● **ASSIGNMENT**: For the material that follows, return exactly the lines from the one with "Binder loop residues" through the one with "Both positions lay", both ends included.

● **EXERCISE MATERIALS**:
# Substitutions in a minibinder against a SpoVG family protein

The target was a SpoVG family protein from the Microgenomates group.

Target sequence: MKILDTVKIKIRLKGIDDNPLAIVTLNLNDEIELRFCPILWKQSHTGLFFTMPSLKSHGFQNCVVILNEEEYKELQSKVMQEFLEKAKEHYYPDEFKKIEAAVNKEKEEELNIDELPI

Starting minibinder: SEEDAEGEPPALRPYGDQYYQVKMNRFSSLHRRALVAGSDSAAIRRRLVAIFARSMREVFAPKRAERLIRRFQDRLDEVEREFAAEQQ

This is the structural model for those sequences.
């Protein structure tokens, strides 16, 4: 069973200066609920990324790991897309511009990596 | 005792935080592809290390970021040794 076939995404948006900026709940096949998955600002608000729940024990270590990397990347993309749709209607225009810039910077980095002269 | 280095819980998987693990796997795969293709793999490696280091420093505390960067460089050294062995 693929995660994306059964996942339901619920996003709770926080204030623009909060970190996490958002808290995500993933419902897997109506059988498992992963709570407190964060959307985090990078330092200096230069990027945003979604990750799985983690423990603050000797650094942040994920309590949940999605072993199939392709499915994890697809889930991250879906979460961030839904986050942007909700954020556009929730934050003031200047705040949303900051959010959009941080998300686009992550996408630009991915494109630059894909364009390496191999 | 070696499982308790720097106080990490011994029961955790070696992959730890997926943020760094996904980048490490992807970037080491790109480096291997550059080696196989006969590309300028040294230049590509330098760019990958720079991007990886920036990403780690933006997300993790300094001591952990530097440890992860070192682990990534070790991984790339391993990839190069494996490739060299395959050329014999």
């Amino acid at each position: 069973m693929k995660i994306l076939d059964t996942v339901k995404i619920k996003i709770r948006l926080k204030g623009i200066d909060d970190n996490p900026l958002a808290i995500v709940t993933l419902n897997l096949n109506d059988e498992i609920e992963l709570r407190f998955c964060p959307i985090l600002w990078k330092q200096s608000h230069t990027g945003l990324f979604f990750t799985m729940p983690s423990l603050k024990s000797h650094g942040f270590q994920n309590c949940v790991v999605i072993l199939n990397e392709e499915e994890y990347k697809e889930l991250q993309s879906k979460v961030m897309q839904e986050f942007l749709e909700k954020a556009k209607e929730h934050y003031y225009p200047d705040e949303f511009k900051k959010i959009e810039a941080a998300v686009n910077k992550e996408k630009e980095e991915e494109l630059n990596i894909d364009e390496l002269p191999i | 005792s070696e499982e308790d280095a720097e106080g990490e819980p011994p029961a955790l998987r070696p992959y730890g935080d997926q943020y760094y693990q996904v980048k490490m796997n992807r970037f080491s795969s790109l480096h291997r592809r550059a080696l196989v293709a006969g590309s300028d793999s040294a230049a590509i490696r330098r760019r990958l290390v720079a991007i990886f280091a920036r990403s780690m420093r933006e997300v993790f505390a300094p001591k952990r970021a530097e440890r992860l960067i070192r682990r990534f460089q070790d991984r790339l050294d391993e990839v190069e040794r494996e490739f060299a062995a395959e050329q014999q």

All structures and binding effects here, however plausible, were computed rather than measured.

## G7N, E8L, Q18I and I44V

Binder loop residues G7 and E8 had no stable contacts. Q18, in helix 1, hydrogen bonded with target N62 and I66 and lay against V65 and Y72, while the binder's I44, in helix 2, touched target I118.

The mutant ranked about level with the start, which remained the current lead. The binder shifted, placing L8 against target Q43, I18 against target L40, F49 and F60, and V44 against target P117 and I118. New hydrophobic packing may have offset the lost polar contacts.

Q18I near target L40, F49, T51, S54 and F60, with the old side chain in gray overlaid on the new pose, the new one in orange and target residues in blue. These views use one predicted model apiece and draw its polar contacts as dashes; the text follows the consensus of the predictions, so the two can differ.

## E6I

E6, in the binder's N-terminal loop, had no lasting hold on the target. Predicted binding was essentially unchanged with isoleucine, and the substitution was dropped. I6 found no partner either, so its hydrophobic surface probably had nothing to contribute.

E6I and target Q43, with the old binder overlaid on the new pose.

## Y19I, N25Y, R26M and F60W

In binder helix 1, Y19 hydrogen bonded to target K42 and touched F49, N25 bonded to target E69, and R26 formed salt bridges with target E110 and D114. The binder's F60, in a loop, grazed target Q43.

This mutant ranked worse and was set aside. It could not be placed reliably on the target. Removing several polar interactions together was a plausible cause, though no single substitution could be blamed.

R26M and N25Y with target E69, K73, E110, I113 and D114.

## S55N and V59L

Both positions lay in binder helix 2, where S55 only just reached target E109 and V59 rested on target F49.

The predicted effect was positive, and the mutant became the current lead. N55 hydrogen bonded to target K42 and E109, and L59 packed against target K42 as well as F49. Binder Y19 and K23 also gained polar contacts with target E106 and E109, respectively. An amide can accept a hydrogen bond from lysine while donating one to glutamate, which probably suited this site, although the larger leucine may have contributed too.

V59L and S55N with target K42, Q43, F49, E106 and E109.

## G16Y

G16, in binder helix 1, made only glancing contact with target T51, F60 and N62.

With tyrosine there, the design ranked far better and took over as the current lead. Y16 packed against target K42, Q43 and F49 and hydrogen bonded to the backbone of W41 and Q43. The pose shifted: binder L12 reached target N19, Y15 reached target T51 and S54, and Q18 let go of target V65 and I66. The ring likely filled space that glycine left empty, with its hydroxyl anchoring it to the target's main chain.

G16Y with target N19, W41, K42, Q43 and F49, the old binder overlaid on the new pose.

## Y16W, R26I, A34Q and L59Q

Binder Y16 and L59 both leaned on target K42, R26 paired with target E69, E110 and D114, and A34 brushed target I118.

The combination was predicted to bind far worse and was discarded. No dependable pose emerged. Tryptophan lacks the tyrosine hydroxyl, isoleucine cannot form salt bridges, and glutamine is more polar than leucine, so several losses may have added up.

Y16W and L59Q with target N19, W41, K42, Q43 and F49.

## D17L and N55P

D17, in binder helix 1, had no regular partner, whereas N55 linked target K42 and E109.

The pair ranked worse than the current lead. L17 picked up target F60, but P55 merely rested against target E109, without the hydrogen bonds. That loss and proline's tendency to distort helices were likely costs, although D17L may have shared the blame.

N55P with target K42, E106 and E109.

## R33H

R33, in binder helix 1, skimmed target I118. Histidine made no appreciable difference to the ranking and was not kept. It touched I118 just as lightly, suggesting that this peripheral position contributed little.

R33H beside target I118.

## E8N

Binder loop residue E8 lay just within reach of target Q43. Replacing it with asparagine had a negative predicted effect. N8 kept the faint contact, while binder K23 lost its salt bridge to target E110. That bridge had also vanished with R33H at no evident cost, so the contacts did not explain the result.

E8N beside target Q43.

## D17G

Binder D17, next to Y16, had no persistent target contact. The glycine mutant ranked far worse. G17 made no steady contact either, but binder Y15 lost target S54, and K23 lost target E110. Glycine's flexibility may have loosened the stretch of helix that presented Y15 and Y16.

● **TASK RESPONSE**:
Binder loop residues G7 and E8 had no stable contacts. Q18, in helix 1, hydrogen bonded with target N62 and I66 and lay against V65 and Y72, while the binder's I44, in helix 2, touched target I118.

The mutant ranked about level with the start, which remained the current lead. The binder shifted, placing L8 against target Q43, I18 against target L40, F49 and F60, and V44 against target P117 and I118. New hydrophobic packing may have offset the lost polar contacts.

Q18I near target L40, F49, T51, S54 and F60, with the old side chain in gray overlaid on the new pose, the new one in orange and target residues in blue. These views use one predicted model apiece and draw its polar contacts as dashes; the text follows the consensus of the predictions, so the two can differ.

## E6I

E6, in the binder's N-terminal loop, had no lasting hold on the target. Predicted binding was essentially unchanged with isoleucine, and the substitution was dropped. I6 found no partner either, so its hydrophobic surface probably had nothing to contribute.

E6I and target Q43, with the old binder overlaid on the new pose.

## Y19I, N25Y, R26M and F60W

In binder helix 1, Y19 hydrogen bonded to target K42 and touched F49, N25 bonded to target E69, and R26 formed salt bridges with target E110 and D114. The binder's F60, in a loop, grazed target Q43.

This mutant ranked worse and was set aside. It could not be placed reliably on the target. Removing several polar interactions together was a plausible cause, though no single substitution could be blamed.

R26M and N25Y with target E69, K73, E110, I113 and D114.

## S55N and V59L

Both positions lay in binder helix 2, where S55 only just reached target E109 and V59 rested on target F49.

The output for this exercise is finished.